What is needed: Exact repetition of a range: find the line containing "Structural biologist: Strongly" and the line containing "Biochemist: F34->L returns, with" in the material below, then repeat both and all lines between them, leaving pictures out.

-- Data records follows --

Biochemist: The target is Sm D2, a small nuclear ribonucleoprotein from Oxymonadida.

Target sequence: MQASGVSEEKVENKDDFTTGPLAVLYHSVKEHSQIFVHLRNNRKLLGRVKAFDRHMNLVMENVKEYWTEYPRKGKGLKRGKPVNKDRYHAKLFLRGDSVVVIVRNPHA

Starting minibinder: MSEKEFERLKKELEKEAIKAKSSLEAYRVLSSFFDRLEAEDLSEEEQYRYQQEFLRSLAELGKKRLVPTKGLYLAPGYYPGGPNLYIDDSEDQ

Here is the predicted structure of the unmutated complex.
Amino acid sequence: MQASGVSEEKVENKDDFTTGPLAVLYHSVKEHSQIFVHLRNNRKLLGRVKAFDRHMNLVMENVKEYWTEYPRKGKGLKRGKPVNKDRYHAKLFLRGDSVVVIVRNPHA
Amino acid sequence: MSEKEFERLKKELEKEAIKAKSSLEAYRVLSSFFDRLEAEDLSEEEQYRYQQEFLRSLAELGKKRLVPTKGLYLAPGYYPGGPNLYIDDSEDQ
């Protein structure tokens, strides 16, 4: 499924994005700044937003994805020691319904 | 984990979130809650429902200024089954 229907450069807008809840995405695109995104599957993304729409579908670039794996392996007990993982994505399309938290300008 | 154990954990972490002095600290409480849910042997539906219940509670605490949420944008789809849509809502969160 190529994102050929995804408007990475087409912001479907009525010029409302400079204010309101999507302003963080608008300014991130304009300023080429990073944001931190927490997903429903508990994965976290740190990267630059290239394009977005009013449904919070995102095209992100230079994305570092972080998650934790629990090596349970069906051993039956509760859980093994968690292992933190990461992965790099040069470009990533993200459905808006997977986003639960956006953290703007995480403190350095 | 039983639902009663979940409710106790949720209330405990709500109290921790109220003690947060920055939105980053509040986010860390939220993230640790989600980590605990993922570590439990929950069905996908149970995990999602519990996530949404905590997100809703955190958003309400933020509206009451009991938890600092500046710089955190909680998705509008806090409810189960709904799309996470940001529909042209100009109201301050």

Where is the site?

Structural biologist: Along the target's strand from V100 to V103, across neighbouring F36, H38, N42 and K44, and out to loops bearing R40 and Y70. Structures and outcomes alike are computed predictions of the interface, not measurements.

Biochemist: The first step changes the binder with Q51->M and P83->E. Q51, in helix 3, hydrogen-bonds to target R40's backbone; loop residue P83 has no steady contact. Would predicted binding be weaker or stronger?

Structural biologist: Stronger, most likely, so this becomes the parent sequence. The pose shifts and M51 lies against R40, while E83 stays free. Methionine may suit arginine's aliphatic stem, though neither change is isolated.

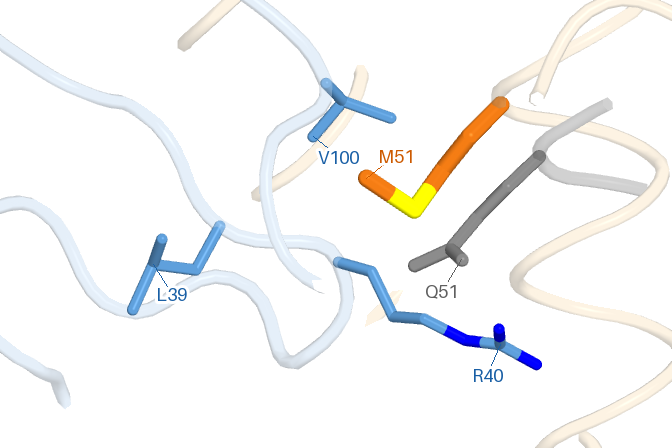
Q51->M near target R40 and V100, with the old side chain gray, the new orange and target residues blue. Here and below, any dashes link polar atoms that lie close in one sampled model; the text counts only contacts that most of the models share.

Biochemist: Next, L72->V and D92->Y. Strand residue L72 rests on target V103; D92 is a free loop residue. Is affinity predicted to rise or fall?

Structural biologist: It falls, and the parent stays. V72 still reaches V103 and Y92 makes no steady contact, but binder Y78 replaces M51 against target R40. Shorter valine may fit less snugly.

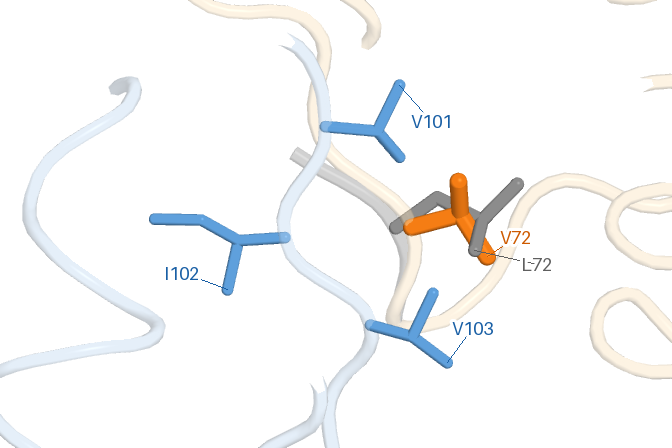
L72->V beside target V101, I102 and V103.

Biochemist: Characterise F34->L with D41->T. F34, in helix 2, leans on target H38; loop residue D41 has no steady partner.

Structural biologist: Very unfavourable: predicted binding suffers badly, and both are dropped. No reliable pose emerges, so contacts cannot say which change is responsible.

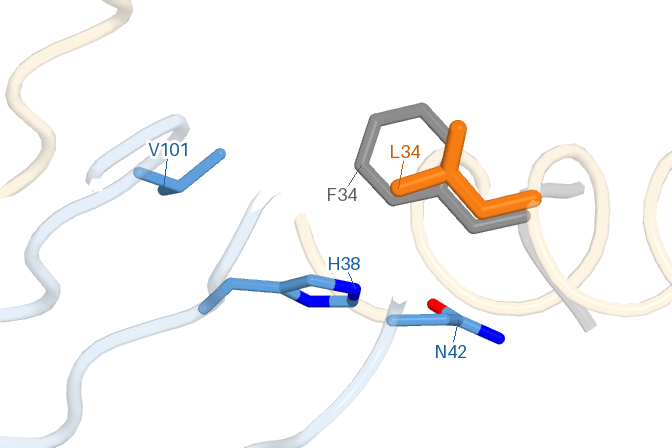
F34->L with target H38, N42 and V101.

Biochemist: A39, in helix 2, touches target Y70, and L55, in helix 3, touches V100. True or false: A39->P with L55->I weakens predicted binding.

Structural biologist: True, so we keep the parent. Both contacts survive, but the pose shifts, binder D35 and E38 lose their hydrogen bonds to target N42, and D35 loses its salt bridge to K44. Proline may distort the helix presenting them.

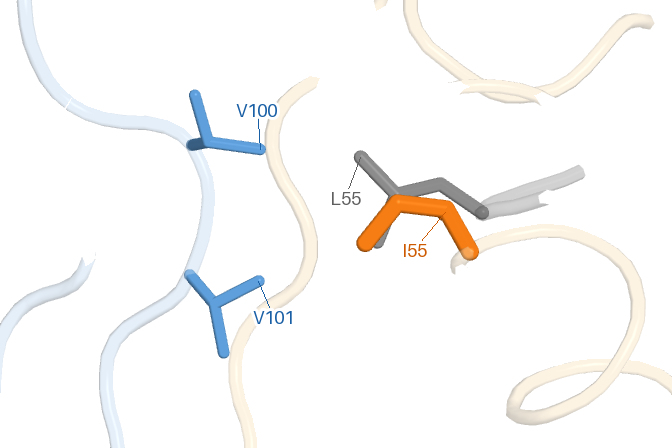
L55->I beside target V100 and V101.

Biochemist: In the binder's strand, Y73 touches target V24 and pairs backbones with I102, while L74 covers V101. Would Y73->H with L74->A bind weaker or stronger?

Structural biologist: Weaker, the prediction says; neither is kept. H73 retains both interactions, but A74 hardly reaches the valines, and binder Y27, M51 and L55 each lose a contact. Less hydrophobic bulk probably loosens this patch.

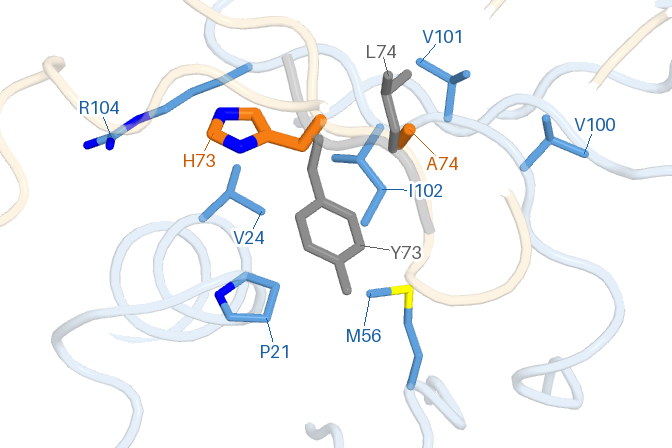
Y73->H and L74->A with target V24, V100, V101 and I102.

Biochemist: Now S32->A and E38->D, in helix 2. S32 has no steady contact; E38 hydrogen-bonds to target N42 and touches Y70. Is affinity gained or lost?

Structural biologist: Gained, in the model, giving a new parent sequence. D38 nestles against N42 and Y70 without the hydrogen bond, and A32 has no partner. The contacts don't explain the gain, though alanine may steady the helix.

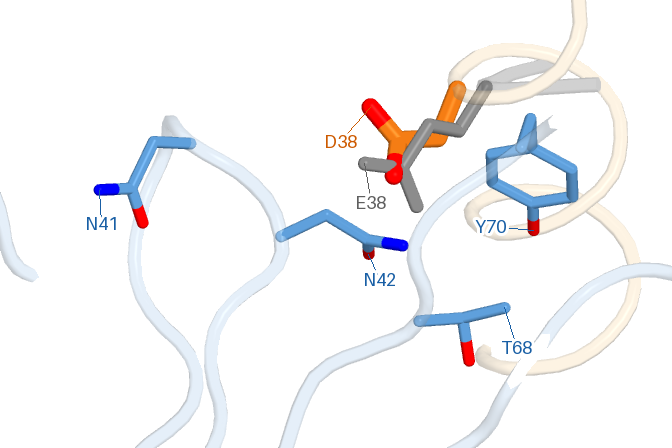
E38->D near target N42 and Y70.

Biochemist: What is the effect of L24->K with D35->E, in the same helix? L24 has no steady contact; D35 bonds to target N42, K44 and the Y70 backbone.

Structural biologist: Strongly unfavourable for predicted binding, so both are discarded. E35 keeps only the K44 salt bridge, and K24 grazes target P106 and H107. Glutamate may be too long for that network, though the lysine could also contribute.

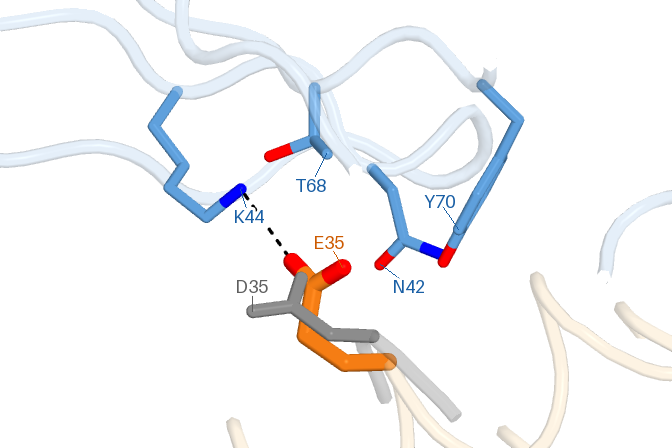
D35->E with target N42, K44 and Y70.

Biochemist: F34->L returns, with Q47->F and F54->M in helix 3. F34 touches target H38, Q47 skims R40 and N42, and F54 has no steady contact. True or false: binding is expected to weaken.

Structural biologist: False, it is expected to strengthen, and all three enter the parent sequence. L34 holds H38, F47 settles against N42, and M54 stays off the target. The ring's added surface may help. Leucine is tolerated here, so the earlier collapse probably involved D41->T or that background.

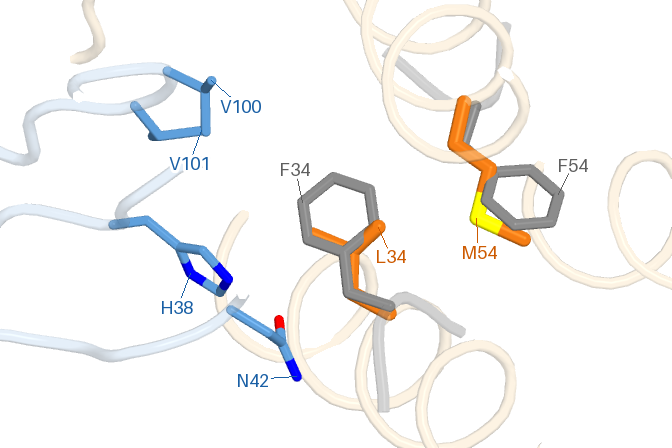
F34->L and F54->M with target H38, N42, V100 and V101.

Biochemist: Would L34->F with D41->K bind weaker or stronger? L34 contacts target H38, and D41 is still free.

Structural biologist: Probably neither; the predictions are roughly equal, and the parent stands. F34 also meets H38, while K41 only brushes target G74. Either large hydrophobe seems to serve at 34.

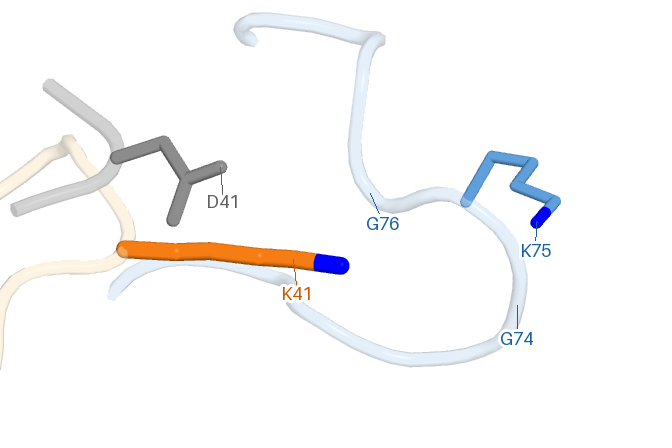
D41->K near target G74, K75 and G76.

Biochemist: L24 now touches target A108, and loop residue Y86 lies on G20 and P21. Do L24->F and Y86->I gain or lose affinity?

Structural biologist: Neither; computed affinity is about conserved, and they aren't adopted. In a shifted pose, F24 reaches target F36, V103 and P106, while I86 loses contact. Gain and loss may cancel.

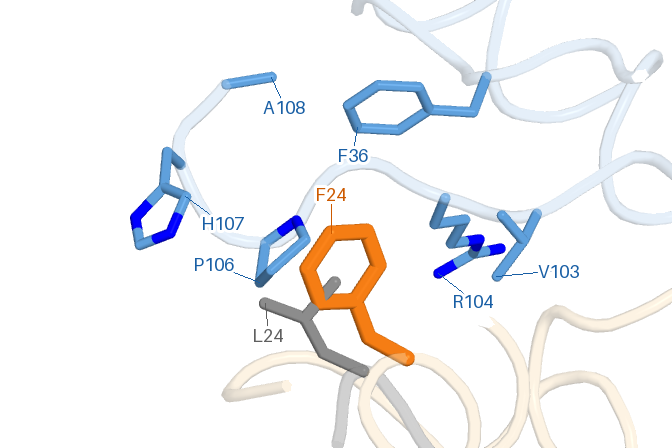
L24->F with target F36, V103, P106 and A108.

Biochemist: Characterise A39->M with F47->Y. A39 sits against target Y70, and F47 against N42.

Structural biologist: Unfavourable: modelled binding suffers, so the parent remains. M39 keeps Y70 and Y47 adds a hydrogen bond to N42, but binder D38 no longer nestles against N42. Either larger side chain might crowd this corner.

-- Data records concluded --

Task output:
Structural biologist: Strongly unfavourable for predicted binding, so both are discarded. E35 keeps only the K44 salt bridge, and K24 grazes target P106 and H107. Glutamate may be too long for that network, though the lysine could also contribute.

D35->E with target N42, K44 and Y70.

Biochemist: F34->L returns, with Q47->F and F54->M in helix 3. F34 touches target H38, Q47 skims R40 and N42, and F54 has no steady contact. True or false: binding is expected to weaken.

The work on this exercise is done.